Problem requirements
Repeat the data in full. No line may differ from the original.

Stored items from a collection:

------------

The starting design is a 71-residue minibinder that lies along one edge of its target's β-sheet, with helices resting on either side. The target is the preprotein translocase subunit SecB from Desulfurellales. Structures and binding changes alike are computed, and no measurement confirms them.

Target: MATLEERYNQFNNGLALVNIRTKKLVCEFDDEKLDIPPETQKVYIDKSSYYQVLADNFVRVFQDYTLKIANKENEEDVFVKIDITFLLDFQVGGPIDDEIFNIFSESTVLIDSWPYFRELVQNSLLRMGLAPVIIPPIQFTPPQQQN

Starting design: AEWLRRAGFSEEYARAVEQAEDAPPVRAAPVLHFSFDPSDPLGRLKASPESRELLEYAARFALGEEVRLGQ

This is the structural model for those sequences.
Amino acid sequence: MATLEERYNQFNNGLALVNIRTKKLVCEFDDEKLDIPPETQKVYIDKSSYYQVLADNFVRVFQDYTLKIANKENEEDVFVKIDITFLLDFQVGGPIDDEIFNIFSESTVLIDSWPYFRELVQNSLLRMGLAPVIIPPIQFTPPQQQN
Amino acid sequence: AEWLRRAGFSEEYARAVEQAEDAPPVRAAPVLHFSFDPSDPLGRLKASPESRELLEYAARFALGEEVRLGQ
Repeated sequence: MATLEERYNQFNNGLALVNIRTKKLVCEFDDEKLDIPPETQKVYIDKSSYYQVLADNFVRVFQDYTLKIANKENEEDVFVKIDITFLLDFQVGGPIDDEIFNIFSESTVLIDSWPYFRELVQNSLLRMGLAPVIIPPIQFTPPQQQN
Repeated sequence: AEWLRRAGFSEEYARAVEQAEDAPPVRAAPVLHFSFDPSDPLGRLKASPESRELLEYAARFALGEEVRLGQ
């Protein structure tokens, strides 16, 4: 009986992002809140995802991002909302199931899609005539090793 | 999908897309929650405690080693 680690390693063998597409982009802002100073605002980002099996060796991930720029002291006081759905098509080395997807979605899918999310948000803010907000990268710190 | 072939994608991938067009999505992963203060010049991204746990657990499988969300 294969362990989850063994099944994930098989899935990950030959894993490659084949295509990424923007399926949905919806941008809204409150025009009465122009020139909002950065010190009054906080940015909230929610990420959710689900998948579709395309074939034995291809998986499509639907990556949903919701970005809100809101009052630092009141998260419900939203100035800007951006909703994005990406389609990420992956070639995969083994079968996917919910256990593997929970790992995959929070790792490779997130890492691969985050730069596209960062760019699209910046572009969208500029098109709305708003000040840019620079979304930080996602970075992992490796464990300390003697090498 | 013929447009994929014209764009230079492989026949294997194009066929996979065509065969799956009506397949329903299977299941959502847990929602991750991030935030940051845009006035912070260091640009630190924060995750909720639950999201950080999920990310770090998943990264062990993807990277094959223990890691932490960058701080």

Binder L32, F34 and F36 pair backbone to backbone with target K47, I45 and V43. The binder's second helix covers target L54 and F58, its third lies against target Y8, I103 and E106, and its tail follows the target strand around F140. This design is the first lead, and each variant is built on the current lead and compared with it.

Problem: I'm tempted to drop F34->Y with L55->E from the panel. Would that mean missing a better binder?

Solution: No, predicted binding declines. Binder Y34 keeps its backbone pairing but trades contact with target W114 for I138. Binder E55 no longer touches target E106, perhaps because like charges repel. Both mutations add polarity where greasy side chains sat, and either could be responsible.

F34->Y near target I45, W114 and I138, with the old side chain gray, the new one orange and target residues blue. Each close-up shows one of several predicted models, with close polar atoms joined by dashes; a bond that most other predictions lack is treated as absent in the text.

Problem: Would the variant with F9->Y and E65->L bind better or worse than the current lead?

------------

Output
The starting design is a 71-residue minibinder that lies along one edge of its target's β-sheet, with helices resting on either side. The target is the preprotein translocase subunit SecB from Desulfurellales. Structures and binding changes alike are computed, and no measurement confirms them.

Target: MATLEERYNQFNNGLALVNIRTKKLVCEFDDEKLDIPPETQKVYIDKSSYYQVLADNFVRVFQDYTLKIANKENEEDVFVKIDITFLLDFQVGGPIDDEIFNIFSESTVLIDSWPYFRELVQNSLLRMGLAPVIIPPIQFTPPQQQN

Starting design: AEWLRRAGFSEEYARAVEQAEDAPPVRAAPVLHFSFDPSDPLGRLKASPESRELLEYAARFALGEEVRLGQ

This is the structural model for those sequences.
Amino acid sequence: MATLEERYNQFNNGLALVNIRTKKLVCEFDDEKLDIPPETQKVYIDKSSYYQVLADNFVRVFQDYTLKIANKENEEDVFVKIDITFLLDFQVGGPIDDEIFNIFSESTVLIDSWPYFRELVQNSLLRMGLAPVIIPPIQFTPPQQQN
Amino acid sequence: AEWLRRAGFSEEYARAVEQAEDAPPVRAAPVLHFSFDPSDPLGRLKASPESRELLEYAARFALGEEVRLGQ
Repeated sequence: MATLEERYNQFNNGLALVNIRTKKLVCEFDDEKLDIPPETQKVYIDKSSYYQVLADNFVRVFQDYTLKIANKENEEDVFVKIDITFLLDFQVGGPIDDEIFNIFSESTVLIDSWPYFRELVQNSLLRMGLAPVIIPPIQFTPPQQQN
Repeated sequence: AEWLRRAGFSEEYARAVEQAEDAPPVRAAPVLHFSFDPSDPLGRLKASPESRELLEYAARFALGEEVRLGQ
């Protein structure tokens, strides 16, 4: 009986992002809140995802991002909302199931899609005539090793 | 999908897309929650405690080693 680690390693063998597409982009802002100073605002980002099996060796991930720029002291006081759905098509080395997807979605899918999310948000803010907000990268710190 | 072939994608991938067009999505992963203060010049991204746990657990499988969300 294969362990989850063994099944994930098989899935990950030959894993490659084949295509990424923007399926949905919806941008809204409150025009009465122009020139909002950065010190009054906080940015909230929610990420959710689900998948579709395309074939034995291809998986499509639907990556949903919701970005809100809101009052630092009141998260419900939203100035800007951006909703994005990406389609990420992956070639995969083994079968996917919910256990593997929970790992995959929070790792490779997130890492691969985050730069596209960062760019699209910046572009969208500029098109709305708003000040840019620079979304930080996602970075992992490796464990300390003697090498 | 013929447009994929014209764009230079492989026949294997194009066929996979065509065969799956009506397949329903299977299941959502847990929602991750991030935030940051845009006035912070260091640009630190924060995750909720639950999201950080999920990310770090998943990264062990993807990277094959223990890691932490960058701080």

Binder L32, F34 and F36 pair backbone to backbone with target K47, I45 and V43. The binder's second helix covers target L54 and F58, its third lies against target Y8, I103 and E106, and its tail follows the target strand around F140. This design is the first lead, and each variant is built on the current lead and compared with it.

Problem: I'm tempted to drop F34->Y with L55->E from the panel. Would that mean missing a better binder?

Solution: No, predicted binding declines. Binder Y34 keeps its backbone pairing but trades contact with target W114 for I138. Binder E55 no longer touches target E106, perhaps because like charges repel. Both mutations add polarity where greasy side chains sat, and either could be responsible.

F34->Y near target I45, W114 and I138, with the old side chain gray, the new one orange and target residues blue. Each close-up shows one of several predicted models, with close polar atoms joined by dashes; a bond that most other predictions lack is treated as absent in the text.

Problem: Would the variant with F9->Y and E65->L bind better or worse than the current lead?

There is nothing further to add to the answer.